In Paris, the shy bureaucrat Trelkovsky rents an old apartment without bathroom where the previous tenant, the Egyptologist Simone Choule, committed suicide by jumping out of the window. The unfriendly concierge and the tough landlord Mr. Zy establish stringent rules of behavior and Trekovsky feels persecuted by his neighbors. Meanwhile he visits Simone in the hospital and befriends her girlfriend Stella. After the death of Simone, Trekovsky becomes obsessed with her and begins to suspect his landlord and neighbors are trying to subtly change him into the last tenant so that he too will kill himself.




This movie was the equivalent of having my teeth pulled out while listening to an untuned violin.  The indulgence of directing and acting in the movie seem to have allowed Roman Polanski to became overindulgent and overdone in the film - to the point of tipping the feel from thriller to comedy.

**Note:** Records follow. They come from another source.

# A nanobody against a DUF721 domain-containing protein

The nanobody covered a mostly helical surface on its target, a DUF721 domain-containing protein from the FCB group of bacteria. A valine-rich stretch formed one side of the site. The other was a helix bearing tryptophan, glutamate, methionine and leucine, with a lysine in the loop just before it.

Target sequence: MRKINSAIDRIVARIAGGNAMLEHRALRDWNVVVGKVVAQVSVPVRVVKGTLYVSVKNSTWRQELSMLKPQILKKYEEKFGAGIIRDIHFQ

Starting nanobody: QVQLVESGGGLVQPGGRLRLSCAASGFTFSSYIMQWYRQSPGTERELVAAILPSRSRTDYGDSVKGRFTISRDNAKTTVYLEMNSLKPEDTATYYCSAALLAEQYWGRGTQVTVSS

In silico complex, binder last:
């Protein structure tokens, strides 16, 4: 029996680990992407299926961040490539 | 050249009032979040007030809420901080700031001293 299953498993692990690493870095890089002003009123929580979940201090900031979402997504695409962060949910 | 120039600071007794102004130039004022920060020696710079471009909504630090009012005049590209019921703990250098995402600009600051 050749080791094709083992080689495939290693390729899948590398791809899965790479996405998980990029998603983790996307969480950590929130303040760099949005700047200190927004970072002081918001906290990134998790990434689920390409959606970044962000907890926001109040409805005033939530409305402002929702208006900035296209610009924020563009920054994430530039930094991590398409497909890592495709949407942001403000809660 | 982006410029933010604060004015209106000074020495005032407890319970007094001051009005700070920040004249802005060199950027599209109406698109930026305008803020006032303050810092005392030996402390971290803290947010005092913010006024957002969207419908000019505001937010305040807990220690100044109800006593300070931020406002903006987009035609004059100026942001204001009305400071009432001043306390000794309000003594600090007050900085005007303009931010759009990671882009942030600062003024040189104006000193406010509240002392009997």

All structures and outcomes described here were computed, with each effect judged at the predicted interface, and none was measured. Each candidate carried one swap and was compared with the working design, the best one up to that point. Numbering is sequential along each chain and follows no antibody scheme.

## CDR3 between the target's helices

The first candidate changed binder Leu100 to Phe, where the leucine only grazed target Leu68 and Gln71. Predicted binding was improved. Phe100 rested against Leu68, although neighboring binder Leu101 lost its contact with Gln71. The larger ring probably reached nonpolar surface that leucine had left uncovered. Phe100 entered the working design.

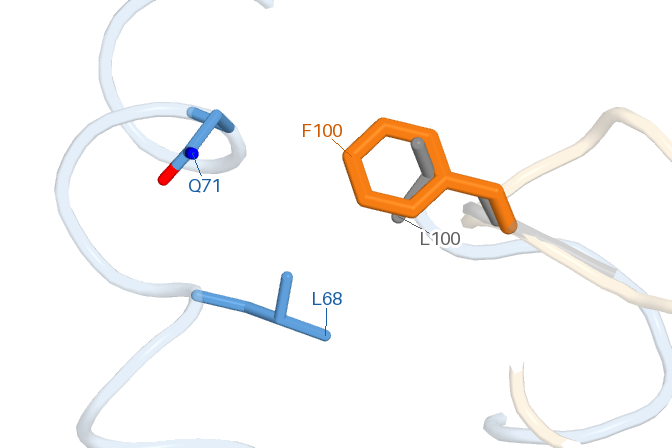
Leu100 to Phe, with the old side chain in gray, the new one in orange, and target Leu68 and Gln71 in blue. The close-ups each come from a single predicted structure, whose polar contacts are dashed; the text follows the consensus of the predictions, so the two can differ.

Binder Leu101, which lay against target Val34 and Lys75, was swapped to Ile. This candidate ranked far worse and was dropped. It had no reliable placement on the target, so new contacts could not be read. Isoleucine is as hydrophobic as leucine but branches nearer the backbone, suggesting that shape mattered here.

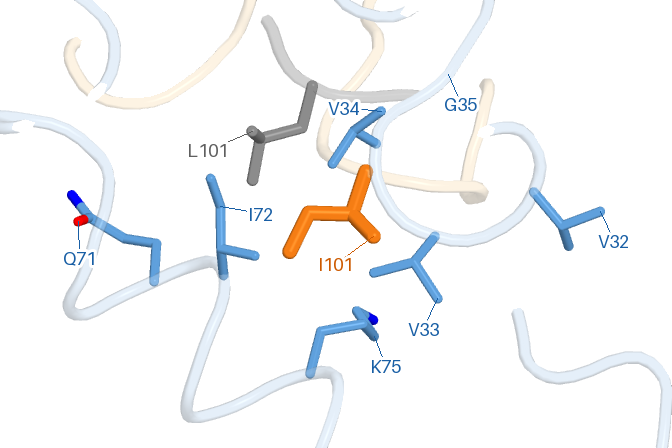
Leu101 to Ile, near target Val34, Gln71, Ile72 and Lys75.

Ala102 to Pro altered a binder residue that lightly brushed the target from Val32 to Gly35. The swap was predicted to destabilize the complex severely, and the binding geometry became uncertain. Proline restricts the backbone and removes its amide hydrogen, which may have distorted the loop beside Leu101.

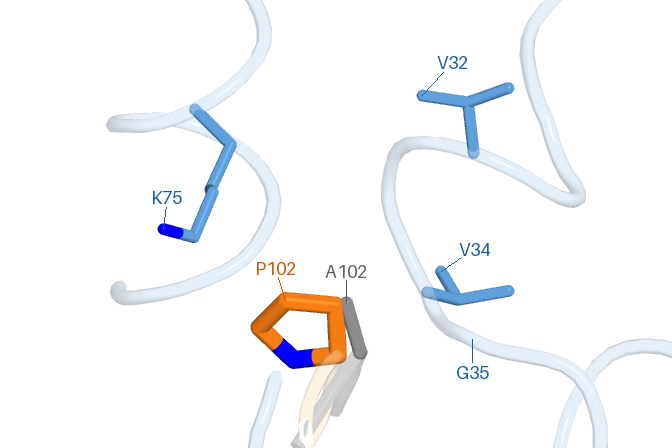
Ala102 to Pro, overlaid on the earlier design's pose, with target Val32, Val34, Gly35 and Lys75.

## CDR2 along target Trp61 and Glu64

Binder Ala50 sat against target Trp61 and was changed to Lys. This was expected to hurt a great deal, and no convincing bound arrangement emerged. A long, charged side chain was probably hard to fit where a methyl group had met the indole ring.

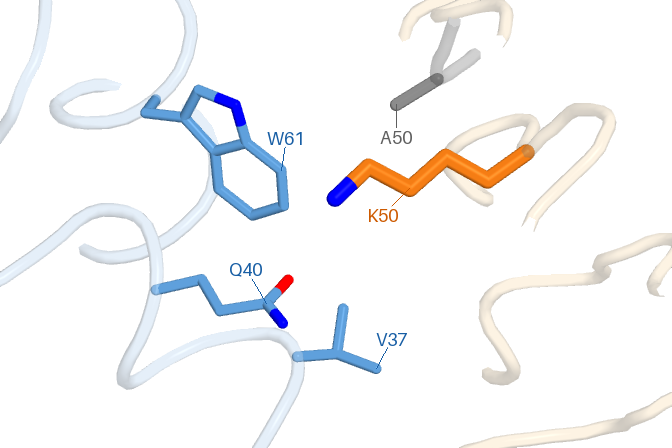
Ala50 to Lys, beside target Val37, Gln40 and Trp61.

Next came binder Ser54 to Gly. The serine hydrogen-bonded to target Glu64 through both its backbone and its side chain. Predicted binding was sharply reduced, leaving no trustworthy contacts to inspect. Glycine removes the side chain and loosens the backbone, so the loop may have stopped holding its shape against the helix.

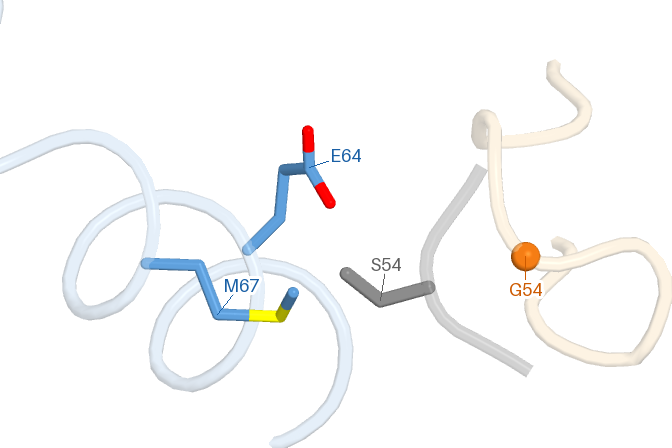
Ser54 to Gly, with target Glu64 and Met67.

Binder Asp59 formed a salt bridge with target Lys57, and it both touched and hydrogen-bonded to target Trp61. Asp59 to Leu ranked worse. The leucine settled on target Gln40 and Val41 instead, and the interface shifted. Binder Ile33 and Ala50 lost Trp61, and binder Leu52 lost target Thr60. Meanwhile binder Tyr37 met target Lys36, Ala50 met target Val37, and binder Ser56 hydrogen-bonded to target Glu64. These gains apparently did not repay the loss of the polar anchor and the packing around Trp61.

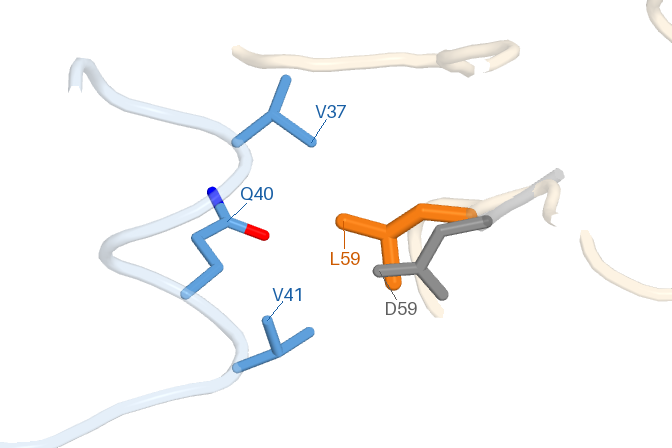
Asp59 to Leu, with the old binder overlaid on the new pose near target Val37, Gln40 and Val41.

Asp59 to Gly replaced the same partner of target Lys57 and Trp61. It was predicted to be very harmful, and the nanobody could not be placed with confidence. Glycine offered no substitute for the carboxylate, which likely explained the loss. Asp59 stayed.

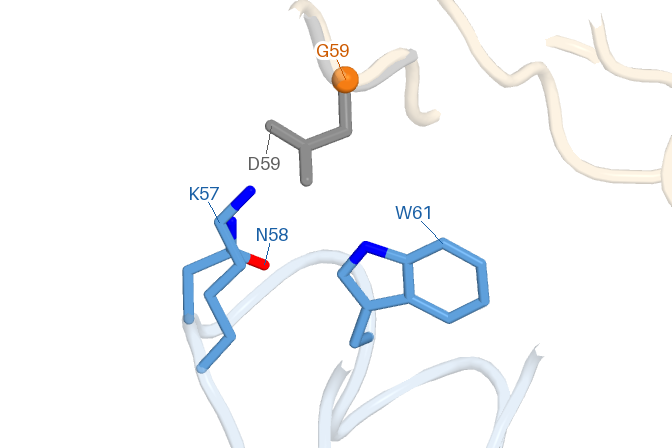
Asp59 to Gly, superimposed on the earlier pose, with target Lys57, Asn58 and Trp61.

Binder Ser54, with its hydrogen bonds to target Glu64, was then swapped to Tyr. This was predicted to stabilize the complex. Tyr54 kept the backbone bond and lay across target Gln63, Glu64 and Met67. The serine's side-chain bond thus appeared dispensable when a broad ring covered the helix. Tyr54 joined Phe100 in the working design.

The long shots of all his neighbours seemingly mesmerised in the toilet, the characatures of good neighbour bad neighbour played out by Trelkovsky and his boorish friends, the mummification of Choule (an egyptologist) while in the hospital and the worst cafe bar owner in the world; refusing to serve what the customers want all combine to create an almost pythonesque humour - I am reminded of Fawlty Towers.  However these are only a warm up to the laugh aloud climax of  Trelkovsky throwing himself not once but twice out of the window.

On the plus side the sets were masterful, grubby, dingy, shabby chic and unmistakeably French.  The narrow rooms that he lived in enforced the feeling of claustrophobia that the character was experiencing and the almost feverish scenes while he is asleep (reaching for a bottle of water that is not there, it is shown but he is unable to clasp it) and when he is witnessed attacking thin air by the concierge are cleverly depicted.  This nightmare quality and the growing feeling of tension between him and his neighbours are highlights in an otherwise unbelievable story.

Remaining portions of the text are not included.